Some of these so-called secondary roads are barely worthy of being called a track, let alone a road. Driving down these rally-style, potholed, rock strewn unmade dirt tracks is certainly an experience, one which makes us nervous about taking this brand spanking new pristine electric vehicle through what is effectively off-road territory. Until, that is, we reach the end and find a dozen other saloon cars already there, most of them hire cars just like ours.

Astypalea barren landscape and secondary road

Inside both wings of the butterfly the terrain is fairly barren, steeply rising hills thrusting up from deep gulleys, each hillside coated with bone dry spiny plants no more than six inches tall.
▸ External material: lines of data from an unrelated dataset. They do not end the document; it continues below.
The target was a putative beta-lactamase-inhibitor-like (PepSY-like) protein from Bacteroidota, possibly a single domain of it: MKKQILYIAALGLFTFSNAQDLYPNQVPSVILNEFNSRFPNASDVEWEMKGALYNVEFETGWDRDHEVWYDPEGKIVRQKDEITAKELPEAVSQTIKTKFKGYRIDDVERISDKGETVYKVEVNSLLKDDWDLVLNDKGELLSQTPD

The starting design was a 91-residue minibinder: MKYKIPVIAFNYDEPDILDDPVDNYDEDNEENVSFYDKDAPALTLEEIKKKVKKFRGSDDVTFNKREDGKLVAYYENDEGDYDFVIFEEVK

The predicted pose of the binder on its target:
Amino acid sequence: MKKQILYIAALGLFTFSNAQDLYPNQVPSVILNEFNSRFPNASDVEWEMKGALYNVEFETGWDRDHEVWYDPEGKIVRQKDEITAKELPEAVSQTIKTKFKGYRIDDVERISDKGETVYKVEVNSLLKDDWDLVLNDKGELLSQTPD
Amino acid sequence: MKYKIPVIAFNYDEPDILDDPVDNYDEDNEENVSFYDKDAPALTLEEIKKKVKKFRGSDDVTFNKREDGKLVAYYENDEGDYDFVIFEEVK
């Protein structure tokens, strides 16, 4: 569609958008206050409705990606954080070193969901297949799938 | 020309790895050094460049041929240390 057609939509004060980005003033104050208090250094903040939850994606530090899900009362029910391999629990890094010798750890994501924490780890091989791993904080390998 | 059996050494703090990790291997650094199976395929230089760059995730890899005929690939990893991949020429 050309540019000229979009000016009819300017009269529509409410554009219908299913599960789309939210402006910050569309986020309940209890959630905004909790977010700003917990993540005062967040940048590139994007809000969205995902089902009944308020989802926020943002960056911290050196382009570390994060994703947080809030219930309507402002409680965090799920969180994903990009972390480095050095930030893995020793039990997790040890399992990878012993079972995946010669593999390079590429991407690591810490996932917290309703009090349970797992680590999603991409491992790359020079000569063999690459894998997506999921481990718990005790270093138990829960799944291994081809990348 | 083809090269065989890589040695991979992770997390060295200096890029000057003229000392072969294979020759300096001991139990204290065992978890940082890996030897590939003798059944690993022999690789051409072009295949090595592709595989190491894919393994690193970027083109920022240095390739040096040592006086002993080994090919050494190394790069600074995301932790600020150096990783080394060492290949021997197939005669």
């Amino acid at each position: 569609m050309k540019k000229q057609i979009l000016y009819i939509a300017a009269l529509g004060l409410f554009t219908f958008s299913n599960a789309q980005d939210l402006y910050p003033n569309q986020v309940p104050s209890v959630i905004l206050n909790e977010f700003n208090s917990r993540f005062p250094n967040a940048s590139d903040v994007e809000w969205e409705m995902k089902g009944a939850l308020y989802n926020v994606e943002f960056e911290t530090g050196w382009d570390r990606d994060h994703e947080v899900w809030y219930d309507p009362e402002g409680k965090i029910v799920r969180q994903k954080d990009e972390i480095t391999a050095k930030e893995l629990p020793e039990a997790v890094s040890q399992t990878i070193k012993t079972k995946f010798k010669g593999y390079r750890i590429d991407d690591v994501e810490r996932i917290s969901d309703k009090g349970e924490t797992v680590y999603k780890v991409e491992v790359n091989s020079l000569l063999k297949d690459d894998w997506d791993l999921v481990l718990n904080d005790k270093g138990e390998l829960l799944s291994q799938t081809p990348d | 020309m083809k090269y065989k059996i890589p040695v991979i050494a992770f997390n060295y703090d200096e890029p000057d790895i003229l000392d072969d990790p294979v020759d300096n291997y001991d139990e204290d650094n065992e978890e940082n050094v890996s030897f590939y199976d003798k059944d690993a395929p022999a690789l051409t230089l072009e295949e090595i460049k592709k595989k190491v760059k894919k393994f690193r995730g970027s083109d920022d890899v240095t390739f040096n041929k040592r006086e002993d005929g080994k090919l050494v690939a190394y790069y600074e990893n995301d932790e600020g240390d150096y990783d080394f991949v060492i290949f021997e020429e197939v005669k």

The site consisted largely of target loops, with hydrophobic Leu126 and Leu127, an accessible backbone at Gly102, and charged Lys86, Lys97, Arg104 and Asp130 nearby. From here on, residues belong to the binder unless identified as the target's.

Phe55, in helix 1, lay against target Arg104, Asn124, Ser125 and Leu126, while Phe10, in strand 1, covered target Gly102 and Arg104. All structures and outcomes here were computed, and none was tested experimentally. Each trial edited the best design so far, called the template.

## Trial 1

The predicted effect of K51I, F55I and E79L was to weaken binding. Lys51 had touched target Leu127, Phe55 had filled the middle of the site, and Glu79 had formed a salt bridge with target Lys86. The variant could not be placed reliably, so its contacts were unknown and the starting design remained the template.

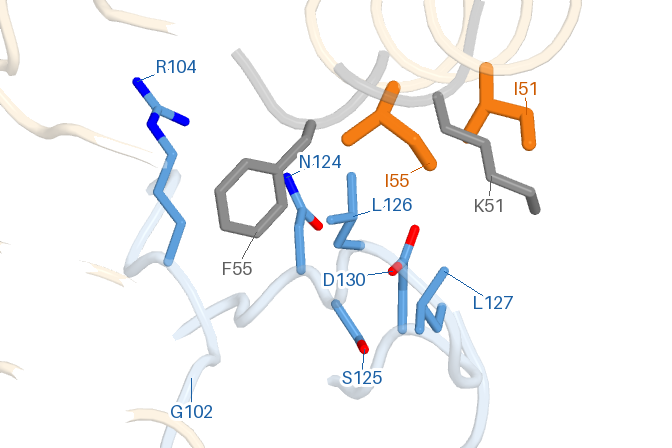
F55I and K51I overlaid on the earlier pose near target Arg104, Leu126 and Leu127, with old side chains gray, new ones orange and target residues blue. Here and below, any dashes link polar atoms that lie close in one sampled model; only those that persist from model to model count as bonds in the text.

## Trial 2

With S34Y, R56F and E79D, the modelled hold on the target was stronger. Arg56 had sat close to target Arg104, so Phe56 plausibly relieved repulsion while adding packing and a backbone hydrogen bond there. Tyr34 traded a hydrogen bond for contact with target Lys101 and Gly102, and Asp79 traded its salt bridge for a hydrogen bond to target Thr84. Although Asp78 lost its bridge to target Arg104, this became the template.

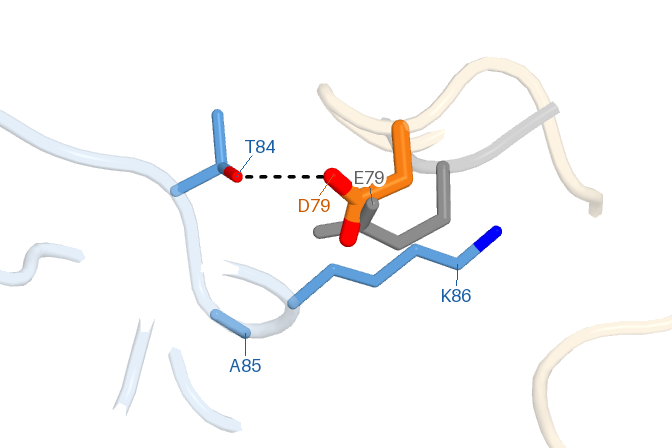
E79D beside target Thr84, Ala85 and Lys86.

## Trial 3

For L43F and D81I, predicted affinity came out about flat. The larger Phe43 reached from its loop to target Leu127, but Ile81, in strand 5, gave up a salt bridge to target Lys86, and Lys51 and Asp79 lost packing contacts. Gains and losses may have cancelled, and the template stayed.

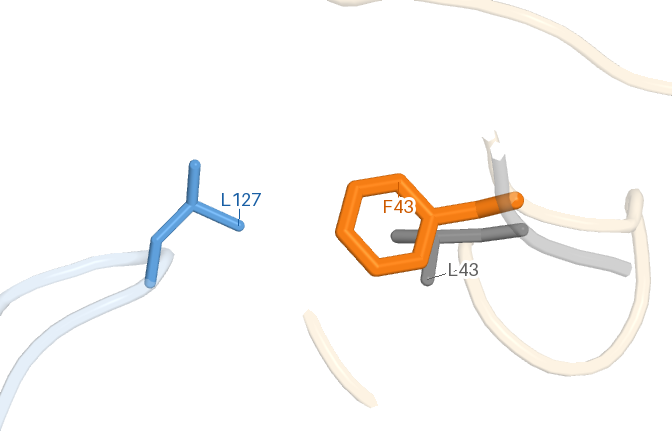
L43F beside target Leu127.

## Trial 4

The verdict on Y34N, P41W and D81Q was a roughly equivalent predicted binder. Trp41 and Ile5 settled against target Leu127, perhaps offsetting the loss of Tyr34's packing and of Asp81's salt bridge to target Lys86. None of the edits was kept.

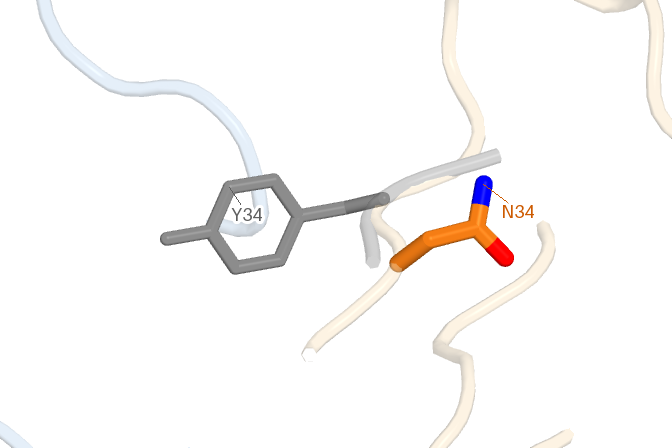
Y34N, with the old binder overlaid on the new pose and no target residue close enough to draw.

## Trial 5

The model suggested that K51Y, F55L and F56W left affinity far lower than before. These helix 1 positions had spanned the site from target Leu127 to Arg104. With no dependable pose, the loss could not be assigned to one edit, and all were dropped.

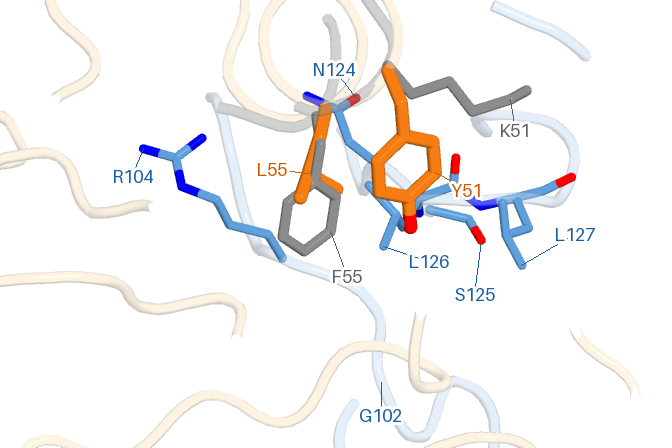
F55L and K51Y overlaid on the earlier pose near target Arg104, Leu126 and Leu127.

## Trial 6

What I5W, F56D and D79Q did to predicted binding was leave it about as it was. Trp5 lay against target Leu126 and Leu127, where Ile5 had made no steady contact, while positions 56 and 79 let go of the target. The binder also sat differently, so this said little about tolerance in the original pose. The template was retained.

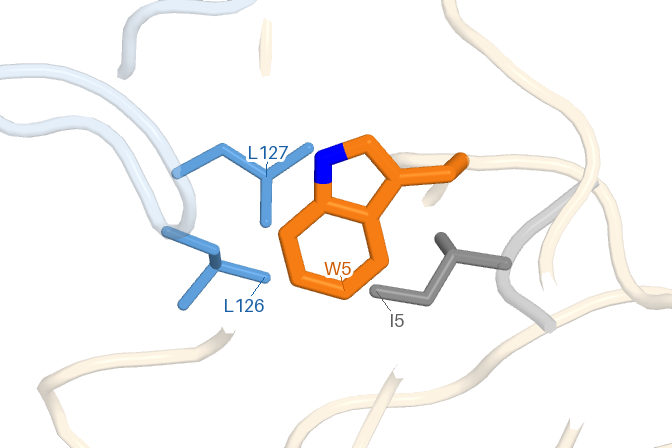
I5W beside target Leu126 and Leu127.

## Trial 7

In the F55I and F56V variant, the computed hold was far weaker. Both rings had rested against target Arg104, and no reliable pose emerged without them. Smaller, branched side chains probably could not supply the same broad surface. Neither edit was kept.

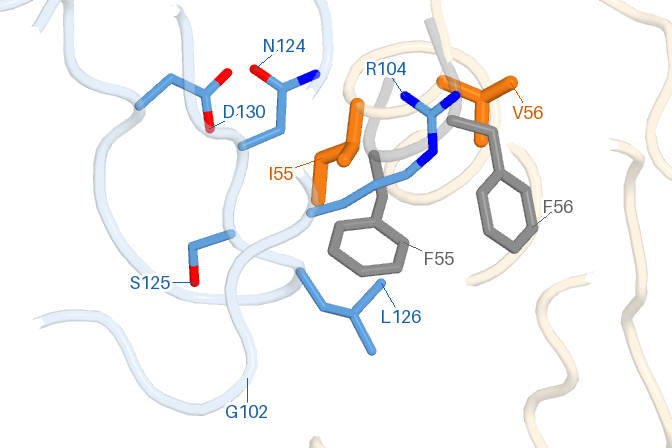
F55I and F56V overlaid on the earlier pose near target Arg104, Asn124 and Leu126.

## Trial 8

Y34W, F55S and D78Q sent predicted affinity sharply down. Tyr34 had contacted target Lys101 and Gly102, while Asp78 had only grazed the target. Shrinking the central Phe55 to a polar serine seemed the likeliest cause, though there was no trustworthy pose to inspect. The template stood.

Towards the south side though, herbs and fruits, including tangerine and olive trees, thyme and capers, are more in evidence. 

The southern coastline of both “wings” is for the most part the gentle half and is where most of the best beaches are. On the north shoreline, though, the coast is far more rugged, the rocks strangely crenellated by erosion, giving it an almost Atlantic look. 

Astypalea coastline

It’s noticeable that things are beginning to change out here now as we move from peak season to shoulder. Apartments are easier to find, we can check in early and check out late whenever we need to, restaurants are no longer full. The outrageous 40+ temperatures of a few weeks ago have long gone and the days now peak at around 29/30; evening temperatures and the wind temperature have dropped noticeably, sweatshirts and jackets are starting to appear amongst the islanders. Dimitris’ Mum thinks it’s cold and offers Michaela a jumper.

We move on to our next destination with our time on Astypalea having been more than a little bit blighted by the strong winds and on reflection perhaps we weren’t able to make the most of it. Meltemi usually eases off once August is over, she seems to be a bit late this year.